Although abuse of an older senior citizen nearby Columbus might not always be apparent, these warning signs could help you to spot a bigger problem.
- Unexpected withdrawal from regular activities
- Changes in mood, lingering depression.
- Broken bones, abrasions, bruises and pressure marks.
- Signs of restraint include rope marks on wrists.
- Unusual bank account withdrawals and transfers
- Signatures not familiar on documents and checks, as well as changes in banking, wills, or attorneys.
- Personal care and hygiene.
- Poor nutrition or weight gain/loss
- Broken eyeglasses..
- Tension in relationships and stress, or an increase of arguments.
- Controlling, belittling, and threatening behavior by spouses or caregivers.

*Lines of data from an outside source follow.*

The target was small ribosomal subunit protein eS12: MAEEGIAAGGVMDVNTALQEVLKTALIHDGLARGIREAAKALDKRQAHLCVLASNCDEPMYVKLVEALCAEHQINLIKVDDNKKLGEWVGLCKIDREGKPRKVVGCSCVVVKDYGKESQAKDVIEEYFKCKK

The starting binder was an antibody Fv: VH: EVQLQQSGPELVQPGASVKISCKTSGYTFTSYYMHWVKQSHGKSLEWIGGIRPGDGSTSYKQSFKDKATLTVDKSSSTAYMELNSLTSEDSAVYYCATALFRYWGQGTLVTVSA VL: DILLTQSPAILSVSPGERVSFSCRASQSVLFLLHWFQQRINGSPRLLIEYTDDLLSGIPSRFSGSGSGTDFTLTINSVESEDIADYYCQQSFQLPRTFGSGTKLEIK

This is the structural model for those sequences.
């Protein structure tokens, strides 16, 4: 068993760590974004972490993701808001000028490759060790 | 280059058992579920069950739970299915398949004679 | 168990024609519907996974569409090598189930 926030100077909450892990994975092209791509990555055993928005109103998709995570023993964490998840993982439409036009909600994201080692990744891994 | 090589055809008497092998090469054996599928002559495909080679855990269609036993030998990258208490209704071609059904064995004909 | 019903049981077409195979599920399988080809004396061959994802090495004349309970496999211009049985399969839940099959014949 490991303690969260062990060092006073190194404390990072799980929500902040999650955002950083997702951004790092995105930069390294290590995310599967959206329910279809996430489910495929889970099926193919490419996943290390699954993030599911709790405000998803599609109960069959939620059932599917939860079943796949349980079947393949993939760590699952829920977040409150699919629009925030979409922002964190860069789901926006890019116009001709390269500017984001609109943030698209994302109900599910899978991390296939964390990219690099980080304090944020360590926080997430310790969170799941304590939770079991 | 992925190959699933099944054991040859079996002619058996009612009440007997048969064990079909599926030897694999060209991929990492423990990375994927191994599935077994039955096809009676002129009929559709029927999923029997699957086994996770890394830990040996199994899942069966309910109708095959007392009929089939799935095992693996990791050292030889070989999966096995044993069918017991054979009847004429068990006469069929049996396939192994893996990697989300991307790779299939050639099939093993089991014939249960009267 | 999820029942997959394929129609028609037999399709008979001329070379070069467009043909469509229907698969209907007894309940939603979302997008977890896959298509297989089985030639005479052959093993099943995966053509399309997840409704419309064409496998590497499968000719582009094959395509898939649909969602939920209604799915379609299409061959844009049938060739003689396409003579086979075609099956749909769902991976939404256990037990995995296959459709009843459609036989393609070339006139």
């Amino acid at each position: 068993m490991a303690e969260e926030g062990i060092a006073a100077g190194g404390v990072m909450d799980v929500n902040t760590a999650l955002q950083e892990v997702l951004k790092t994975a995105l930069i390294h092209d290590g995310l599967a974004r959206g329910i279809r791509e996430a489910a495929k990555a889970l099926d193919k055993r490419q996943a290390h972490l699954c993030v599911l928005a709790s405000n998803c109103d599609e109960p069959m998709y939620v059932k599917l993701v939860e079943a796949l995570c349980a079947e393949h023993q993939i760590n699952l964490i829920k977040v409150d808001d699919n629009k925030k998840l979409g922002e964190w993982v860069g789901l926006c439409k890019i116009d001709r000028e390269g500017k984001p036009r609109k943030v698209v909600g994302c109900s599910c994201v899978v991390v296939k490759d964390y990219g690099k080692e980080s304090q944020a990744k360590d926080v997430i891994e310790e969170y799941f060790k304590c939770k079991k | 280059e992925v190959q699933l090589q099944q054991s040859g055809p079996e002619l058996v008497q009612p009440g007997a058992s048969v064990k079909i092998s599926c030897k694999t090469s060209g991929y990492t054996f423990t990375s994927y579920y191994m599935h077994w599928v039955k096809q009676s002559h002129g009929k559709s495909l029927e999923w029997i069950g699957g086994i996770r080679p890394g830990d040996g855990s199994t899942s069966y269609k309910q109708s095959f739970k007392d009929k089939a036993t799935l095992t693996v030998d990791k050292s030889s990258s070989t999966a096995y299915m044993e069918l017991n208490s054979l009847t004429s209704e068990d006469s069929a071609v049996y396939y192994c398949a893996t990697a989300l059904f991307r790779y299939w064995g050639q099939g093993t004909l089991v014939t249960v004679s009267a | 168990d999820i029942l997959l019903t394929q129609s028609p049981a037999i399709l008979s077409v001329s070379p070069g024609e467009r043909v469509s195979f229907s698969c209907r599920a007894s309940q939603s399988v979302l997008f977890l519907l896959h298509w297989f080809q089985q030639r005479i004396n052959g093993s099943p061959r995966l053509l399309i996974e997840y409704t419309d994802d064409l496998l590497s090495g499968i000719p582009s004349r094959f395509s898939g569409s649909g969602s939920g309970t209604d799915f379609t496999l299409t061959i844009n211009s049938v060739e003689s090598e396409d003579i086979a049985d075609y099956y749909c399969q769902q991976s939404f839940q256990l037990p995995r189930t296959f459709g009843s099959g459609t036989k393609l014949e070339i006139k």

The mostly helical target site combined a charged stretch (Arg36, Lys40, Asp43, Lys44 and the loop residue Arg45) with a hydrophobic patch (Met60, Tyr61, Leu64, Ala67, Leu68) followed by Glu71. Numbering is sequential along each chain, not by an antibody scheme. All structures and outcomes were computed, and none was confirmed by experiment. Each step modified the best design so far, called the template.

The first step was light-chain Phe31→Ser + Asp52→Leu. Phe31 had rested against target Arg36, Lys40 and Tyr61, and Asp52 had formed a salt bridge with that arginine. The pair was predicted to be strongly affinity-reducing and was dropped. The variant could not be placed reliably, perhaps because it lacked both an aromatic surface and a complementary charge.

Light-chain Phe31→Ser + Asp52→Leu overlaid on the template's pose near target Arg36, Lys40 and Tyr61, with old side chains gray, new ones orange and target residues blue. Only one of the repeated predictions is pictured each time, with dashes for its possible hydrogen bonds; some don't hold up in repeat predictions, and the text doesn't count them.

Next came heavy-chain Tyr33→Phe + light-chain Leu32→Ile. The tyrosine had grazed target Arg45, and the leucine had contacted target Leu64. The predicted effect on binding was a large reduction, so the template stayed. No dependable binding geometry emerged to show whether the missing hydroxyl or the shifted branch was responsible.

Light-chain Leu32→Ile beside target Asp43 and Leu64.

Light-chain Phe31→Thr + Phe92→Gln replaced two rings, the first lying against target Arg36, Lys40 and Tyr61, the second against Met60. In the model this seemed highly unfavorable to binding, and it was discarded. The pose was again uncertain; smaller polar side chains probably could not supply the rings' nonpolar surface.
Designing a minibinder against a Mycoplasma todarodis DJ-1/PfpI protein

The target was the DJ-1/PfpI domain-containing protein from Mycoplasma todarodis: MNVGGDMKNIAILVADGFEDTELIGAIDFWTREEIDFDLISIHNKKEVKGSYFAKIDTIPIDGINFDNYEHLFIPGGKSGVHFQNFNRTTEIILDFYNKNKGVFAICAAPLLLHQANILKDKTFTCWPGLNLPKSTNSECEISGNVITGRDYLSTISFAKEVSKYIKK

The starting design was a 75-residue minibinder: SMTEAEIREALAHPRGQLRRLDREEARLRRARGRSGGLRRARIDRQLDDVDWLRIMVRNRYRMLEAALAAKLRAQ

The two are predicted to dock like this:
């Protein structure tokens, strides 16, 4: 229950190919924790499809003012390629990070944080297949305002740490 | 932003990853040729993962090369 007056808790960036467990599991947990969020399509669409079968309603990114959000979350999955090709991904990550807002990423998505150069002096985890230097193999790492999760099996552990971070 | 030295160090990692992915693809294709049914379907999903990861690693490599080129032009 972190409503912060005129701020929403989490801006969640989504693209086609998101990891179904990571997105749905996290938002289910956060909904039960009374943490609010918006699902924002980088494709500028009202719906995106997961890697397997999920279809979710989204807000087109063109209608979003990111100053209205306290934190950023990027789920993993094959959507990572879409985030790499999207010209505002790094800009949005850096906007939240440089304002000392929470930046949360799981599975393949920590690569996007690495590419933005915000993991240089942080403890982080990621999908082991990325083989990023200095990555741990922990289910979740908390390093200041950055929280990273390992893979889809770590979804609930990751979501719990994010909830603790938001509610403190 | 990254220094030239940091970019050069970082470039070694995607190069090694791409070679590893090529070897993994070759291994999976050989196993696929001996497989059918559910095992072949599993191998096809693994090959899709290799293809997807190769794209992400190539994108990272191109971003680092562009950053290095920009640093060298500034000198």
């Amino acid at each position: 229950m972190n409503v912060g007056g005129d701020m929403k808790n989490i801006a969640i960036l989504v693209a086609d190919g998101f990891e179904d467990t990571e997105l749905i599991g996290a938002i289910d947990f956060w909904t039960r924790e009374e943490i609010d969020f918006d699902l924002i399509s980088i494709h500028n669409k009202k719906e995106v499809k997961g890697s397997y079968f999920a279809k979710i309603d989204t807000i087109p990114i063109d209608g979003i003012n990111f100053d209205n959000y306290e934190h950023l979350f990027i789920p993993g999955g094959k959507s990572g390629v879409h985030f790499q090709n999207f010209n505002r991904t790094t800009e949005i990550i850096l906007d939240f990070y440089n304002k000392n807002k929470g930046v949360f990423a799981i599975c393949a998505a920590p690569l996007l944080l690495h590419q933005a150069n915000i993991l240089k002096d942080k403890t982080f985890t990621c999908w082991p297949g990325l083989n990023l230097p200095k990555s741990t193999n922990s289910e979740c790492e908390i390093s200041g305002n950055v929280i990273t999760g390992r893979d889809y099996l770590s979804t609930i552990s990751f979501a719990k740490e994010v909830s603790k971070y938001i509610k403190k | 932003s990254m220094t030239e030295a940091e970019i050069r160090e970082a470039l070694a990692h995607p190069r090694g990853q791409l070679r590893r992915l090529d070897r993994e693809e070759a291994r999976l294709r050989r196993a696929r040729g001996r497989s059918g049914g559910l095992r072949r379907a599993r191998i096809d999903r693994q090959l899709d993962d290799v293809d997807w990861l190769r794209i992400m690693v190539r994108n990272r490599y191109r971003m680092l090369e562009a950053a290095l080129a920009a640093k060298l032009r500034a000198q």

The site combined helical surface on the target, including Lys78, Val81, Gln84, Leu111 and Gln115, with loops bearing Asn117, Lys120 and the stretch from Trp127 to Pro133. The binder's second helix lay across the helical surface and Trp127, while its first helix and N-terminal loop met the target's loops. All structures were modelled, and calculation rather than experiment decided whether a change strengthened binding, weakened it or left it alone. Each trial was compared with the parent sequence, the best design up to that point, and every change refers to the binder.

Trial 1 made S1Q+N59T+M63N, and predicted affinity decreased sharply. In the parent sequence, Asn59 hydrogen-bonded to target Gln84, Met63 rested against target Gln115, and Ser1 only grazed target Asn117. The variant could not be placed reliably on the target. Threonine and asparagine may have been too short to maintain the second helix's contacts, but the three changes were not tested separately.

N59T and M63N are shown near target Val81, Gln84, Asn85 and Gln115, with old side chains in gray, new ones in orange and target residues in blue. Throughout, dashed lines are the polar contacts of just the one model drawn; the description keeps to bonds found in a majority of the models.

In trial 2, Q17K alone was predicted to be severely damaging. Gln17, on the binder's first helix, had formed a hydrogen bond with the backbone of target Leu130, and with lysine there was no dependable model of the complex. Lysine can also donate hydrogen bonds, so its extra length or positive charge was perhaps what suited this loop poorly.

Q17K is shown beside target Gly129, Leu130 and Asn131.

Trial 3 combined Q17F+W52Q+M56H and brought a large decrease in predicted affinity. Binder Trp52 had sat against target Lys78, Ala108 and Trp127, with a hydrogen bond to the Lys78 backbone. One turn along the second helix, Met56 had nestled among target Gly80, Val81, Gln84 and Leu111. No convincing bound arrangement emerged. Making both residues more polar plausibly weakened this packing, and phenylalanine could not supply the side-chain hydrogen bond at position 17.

Maltreatment warning signs can be a sign of a senior’s declining health. However, any changes in behavior or health should not be dismissed immediately.
Who are most at risk?
Seniors who are lonely, isolated, or have suffered recent losses or have diminished mental or physical abilities are at greatest risk. Financial vulnerability is also higher for seniors who don’t know their assets well or have a loved one with substance or financial abuse problems.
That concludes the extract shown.